John..... Water would have blown all the carbon away ..... Look at the head I don't think it was water
You'll want to check the valves too to make sure they aren't bent or have had garbage run through the seats. I know on these motors that's probably a longshot, but I've had a mud wasp nest that was built in a SBC cylinder slightly bend a valve when rotating the motor to connect the torque converter to the flywheel - and we were just rotating it by hand!
That's been my experience. The piston looks a little like water erosion but usually that takes place over time and when you pull the head you find little or no carbon and some rust. I haven't seen it happen suddenly although that doesn't mean it's impossible.
I'll have to say detonation. It could have been mild for a while, only affecting that one piston. It was finally enought to make it fail.
Sorry....I thought it was an overhead valve engine...guess the 283 SBC pistons threw me. Disregard my statements about checking under the valve in the head for cracks. I'd still suspect water though. Even though the carbon isn't cleaned off from water...my experiences with similar engine damage has been from a very slight leakage of coolant into the combustion chamber. In my case, twice from cracked cylinder walls and once from a cracked head (SBC has coolant p***ages in the head, not sure about flathead). If the engine had been runing for quite a while, the piston temperature was probably high enough for just a little water entering the combustion chamber to result in instant erosion of the piston top. Then the pieces off the pistons get pounded and cause bigger problems. And yes, don't be surprised the valves are bent or seats nicked up.
Yep, think its time for the forged pistons that should have been in it from the start. HAHA, wasn't Tesco Fuel!

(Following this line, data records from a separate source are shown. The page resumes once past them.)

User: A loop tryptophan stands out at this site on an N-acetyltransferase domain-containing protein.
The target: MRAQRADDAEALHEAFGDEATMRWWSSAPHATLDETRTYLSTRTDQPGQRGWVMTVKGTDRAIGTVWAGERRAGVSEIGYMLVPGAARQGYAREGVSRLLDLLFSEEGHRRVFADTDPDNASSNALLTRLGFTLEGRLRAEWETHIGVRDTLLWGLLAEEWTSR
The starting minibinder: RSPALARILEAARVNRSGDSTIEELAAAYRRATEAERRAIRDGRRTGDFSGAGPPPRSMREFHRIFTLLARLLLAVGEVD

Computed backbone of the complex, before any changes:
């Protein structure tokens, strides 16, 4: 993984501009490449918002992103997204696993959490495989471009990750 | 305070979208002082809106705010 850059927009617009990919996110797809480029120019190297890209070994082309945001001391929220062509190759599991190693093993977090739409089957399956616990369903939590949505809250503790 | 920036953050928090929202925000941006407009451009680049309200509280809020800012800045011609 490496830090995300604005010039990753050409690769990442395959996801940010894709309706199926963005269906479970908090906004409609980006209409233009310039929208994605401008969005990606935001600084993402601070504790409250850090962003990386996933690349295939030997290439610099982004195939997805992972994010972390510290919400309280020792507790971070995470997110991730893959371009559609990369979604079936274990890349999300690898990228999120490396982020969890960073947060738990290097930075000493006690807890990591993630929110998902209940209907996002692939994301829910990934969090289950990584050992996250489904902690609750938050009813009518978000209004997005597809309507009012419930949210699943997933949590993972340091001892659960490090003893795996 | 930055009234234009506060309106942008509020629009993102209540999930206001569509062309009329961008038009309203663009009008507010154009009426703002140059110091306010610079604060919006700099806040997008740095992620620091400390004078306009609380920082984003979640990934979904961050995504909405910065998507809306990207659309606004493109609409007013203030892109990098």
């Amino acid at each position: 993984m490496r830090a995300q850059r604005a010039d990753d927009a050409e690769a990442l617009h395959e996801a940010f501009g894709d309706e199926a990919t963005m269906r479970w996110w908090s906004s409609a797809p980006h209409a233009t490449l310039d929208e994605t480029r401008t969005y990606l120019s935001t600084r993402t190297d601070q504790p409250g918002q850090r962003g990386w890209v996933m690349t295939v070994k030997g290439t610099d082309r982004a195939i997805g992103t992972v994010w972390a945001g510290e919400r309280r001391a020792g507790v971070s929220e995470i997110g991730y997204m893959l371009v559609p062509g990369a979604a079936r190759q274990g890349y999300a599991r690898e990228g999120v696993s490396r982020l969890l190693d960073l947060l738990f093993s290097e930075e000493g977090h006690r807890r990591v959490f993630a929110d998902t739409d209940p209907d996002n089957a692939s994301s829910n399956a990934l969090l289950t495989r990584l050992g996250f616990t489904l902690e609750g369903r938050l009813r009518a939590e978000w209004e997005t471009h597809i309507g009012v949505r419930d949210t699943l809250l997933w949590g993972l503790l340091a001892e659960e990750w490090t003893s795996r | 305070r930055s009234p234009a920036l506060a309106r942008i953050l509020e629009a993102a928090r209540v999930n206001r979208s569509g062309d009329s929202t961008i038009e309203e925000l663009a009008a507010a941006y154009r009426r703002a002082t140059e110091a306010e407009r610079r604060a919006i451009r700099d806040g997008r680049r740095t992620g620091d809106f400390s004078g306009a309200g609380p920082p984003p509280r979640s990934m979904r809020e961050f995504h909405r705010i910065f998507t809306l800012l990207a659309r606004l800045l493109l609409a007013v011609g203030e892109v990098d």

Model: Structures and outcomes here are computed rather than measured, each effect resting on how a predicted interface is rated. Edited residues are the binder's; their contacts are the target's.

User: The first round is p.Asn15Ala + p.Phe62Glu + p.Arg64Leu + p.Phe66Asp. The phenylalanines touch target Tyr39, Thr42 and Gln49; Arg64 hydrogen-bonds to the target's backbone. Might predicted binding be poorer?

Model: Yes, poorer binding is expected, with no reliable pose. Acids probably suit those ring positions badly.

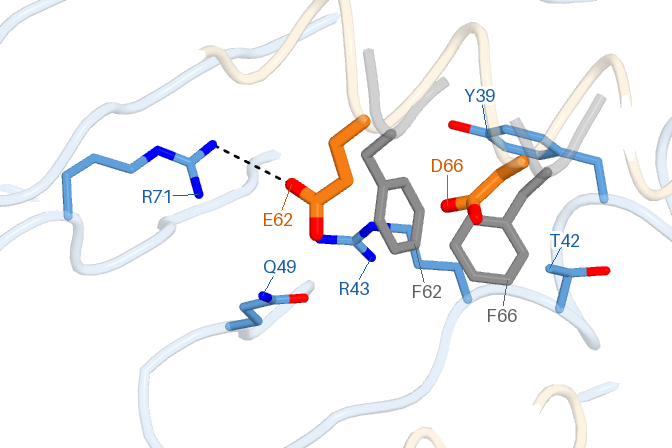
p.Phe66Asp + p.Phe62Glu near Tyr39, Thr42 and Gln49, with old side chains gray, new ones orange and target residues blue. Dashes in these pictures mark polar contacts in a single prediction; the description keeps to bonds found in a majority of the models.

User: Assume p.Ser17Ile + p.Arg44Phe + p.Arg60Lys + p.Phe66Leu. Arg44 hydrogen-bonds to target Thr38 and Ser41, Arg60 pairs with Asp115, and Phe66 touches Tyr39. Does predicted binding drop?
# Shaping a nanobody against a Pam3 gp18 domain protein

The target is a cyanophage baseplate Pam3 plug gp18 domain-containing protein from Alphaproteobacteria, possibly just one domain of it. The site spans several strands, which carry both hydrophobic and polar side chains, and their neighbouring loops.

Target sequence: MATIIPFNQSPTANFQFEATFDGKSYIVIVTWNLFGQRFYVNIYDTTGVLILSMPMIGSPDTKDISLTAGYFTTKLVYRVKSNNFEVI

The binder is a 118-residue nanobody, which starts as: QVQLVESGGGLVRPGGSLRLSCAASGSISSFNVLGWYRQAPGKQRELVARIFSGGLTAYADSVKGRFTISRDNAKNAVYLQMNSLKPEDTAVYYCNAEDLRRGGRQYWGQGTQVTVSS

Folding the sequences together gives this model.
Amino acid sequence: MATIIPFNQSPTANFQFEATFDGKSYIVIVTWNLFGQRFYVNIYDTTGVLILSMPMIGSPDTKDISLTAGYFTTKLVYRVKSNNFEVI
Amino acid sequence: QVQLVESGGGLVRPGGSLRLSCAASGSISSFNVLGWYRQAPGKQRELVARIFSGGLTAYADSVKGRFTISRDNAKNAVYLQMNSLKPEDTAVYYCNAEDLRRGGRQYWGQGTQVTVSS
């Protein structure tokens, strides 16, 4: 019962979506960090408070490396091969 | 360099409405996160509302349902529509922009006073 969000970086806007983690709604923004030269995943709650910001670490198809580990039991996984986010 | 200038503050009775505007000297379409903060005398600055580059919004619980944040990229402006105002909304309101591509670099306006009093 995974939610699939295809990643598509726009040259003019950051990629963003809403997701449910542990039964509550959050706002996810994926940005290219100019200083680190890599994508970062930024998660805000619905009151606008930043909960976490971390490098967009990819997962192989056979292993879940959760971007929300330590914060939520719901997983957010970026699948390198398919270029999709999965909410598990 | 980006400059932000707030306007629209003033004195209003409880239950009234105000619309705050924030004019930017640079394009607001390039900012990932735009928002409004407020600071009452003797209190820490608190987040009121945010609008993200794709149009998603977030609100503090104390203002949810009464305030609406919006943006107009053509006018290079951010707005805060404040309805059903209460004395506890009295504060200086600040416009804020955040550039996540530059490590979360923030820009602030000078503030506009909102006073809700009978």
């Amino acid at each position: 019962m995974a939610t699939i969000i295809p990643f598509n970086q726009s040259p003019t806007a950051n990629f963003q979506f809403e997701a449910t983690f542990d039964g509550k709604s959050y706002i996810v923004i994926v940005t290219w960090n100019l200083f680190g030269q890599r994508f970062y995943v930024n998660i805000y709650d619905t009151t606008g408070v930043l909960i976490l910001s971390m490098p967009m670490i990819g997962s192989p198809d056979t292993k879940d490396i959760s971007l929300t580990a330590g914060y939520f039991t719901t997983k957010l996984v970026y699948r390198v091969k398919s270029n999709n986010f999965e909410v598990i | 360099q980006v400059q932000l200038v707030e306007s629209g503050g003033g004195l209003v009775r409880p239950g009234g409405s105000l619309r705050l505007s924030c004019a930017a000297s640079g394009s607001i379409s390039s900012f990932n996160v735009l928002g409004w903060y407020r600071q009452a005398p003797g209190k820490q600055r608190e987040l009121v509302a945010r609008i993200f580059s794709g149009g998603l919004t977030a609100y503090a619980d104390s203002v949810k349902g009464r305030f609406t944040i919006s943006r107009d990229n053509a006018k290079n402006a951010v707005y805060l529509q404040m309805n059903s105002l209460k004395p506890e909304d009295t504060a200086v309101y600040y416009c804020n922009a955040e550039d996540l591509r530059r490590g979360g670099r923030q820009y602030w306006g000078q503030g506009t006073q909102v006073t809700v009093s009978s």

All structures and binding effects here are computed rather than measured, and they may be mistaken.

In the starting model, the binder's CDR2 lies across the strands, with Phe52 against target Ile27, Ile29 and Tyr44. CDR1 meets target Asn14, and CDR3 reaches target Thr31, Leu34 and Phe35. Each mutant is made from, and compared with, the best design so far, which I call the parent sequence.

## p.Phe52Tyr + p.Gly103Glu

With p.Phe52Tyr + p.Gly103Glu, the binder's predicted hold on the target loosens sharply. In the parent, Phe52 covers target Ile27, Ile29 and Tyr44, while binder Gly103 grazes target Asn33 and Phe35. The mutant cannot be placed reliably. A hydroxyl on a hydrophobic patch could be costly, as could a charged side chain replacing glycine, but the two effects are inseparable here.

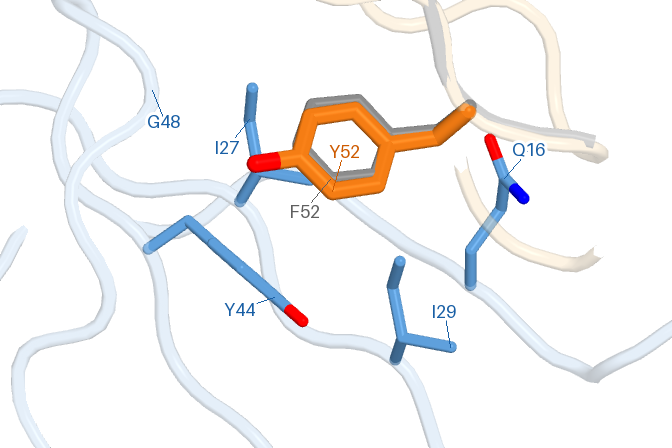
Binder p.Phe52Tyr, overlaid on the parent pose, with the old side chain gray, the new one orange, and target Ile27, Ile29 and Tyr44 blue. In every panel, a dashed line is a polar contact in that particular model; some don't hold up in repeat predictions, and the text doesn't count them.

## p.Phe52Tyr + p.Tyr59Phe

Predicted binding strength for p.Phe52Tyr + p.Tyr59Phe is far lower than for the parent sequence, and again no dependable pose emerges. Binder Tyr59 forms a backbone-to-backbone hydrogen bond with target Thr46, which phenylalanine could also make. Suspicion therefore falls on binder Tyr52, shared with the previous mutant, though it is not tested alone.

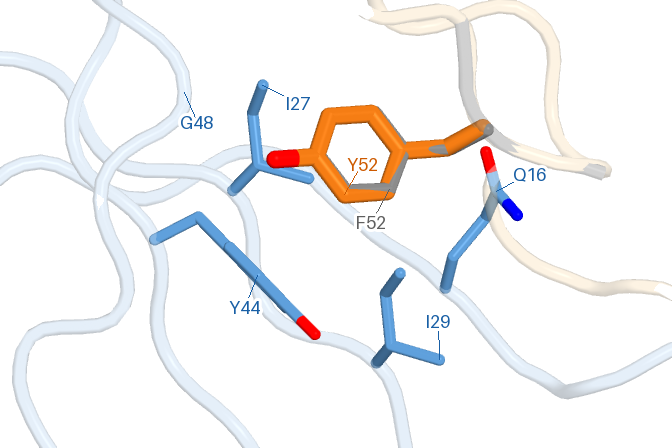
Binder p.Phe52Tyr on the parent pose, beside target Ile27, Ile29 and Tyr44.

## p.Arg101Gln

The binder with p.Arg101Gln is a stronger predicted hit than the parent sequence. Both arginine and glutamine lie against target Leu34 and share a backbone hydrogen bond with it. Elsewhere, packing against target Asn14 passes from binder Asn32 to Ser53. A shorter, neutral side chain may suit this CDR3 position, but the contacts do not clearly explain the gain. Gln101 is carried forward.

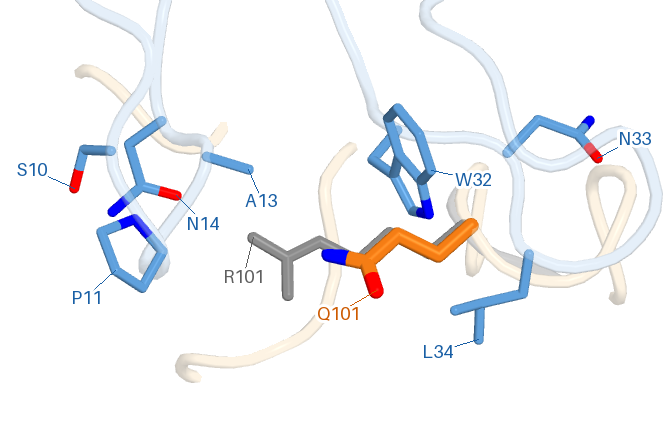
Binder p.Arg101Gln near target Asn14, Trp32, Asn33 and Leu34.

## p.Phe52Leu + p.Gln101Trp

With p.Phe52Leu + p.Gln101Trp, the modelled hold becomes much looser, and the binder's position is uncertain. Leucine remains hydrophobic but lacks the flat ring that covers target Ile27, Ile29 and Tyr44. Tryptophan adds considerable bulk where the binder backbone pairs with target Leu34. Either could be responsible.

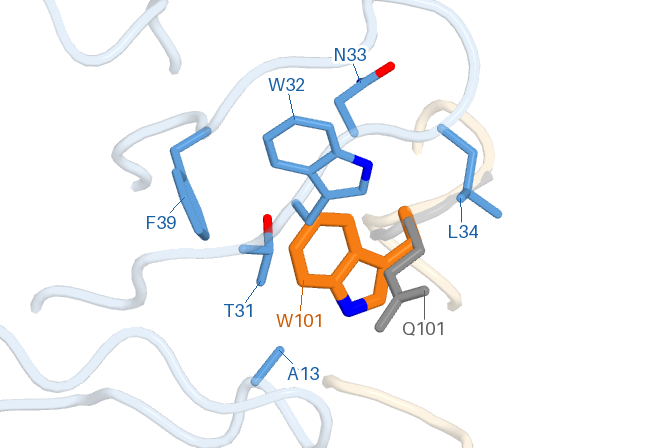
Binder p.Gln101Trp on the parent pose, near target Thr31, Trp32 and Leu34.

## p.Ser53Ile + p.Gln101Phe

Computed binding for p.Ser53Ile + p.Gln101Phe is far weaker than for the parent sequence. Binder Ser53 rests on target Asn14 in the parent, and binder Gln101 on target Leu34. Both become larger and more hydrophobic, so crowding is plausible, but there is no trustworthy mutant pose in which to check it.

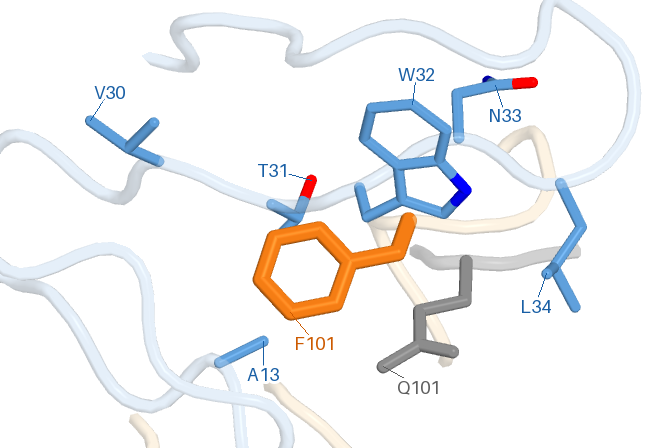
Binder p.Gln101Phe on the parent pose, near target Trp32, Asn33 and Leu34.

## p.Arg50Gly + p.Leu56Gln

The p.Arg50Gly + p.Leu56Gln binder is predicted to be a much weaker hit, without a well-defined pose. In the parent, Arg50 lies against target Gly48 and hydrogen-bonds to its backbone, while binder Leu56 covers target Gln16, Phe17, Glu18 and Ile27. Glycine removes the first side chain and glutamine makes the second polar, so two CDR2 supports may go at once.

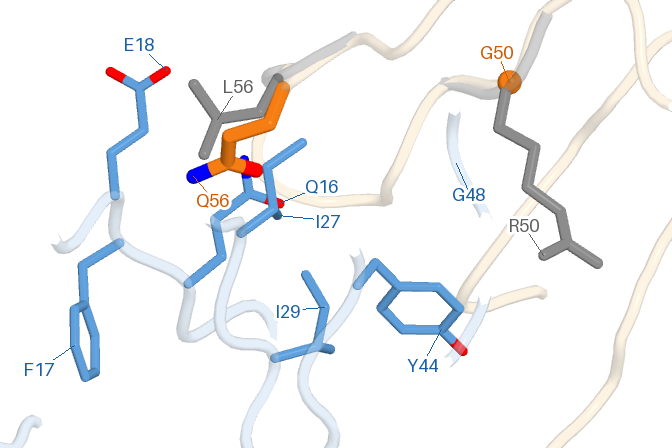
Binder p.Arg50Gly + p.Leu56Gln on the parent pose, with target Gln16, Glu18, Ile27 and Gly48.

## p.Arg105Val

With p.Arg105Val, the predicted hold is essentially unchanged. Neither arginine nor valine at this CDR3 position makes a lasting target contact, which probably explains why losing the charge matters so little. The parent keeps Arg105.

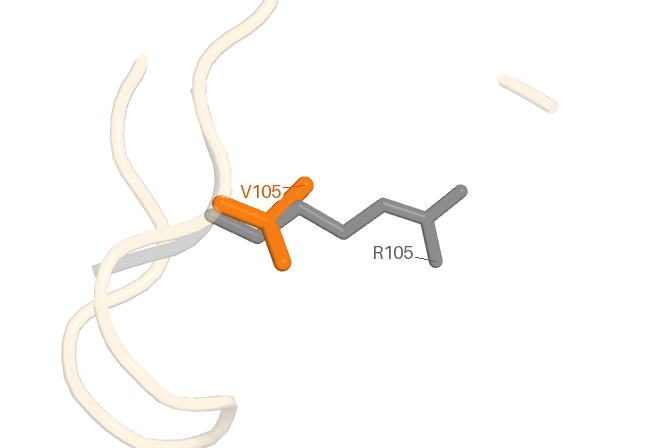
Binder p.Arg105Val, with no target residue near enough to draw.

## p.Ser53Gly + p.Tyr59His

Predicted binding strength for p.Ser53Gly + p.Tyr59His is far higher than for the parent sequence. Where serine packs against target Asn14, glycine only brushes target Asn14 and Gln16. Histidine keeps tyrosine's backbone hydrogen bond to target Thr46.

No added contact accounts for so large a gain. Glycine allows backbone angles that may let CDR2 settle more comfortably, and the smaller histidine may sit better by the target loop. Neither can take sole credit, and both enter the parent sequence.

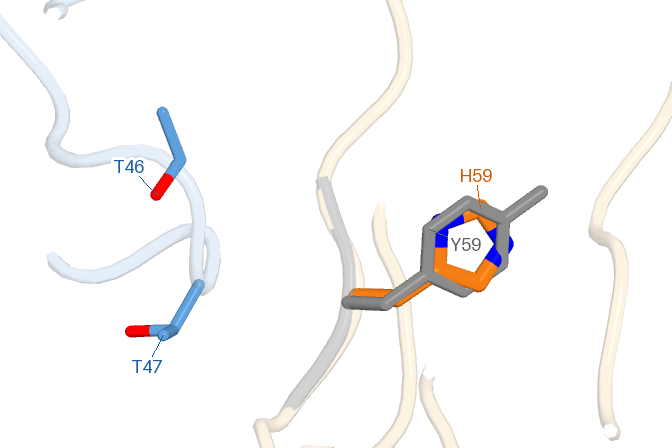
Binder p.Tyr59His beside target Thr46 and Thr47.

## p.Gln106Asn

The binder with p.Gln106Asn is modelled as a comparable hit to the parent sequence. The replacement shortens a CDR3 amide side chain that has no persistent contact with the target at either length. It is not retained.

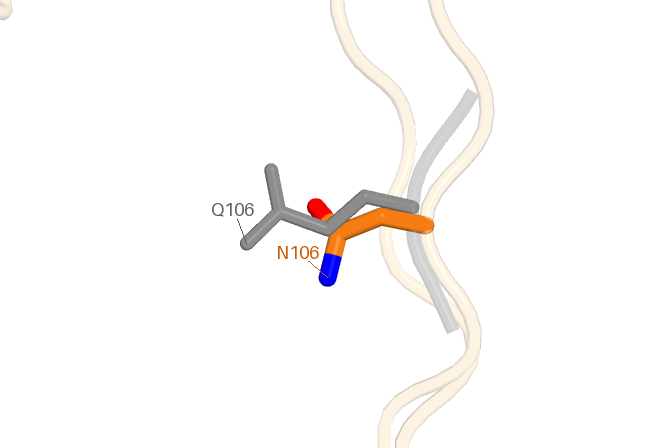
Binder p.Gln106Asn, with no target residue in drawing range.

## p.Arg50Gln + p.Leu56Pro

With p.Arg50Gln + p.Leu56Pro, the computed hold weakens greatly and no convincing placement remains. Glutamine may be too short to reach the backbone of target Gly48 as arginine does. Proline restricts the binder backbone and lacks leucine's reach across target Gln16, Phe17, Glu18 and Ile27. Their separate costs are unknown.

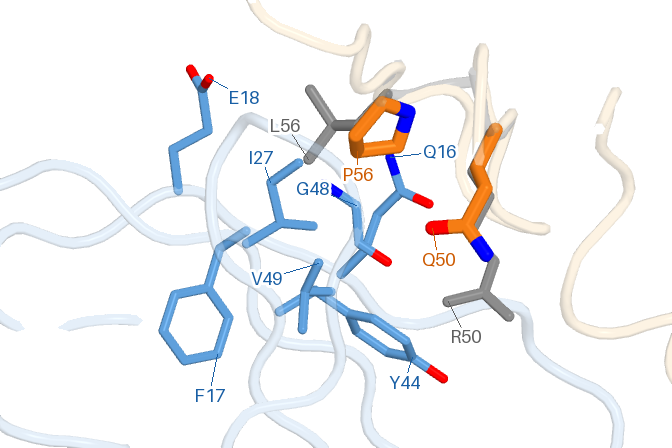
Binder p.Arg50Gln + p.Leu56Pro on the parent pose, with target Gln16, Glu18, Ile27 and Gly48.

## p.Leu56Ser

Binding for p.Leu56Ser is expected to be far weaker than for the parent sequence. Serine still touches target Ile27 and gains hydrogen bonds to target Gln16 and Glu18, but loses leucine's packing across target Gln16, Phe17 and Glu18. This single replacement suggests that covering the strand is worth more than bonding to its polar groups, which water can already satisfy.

it's detonation. s.b.c. pistons are known for collapsing the top ring land under a detonating load. the collapsed part (especially in a cast piston) can then come off and clobber the works. and it typically only harms one cylinder, because it is the leanest of them all- s.b.c.'s like to claim 1 or 8, pontiacs take out 2 or 7. olsdsmobiles like to hurt 6, and so on. once it's back together, take a reeeal good look at your distributor. the problem started there- and don't be surprised if the tops of the rod bearings (all 4) have had the **** kicked out of them.
I finding it hard to believe that detonation is to blame. I'm running very little compression (7:1), 95-100 RON fuel, there's no hot spots in the combustion chambers, the plugs are the correct heat range and the fueling has always been excellent. I've never once heard or felt anything that even remotely resembles detonation both on the road or racing.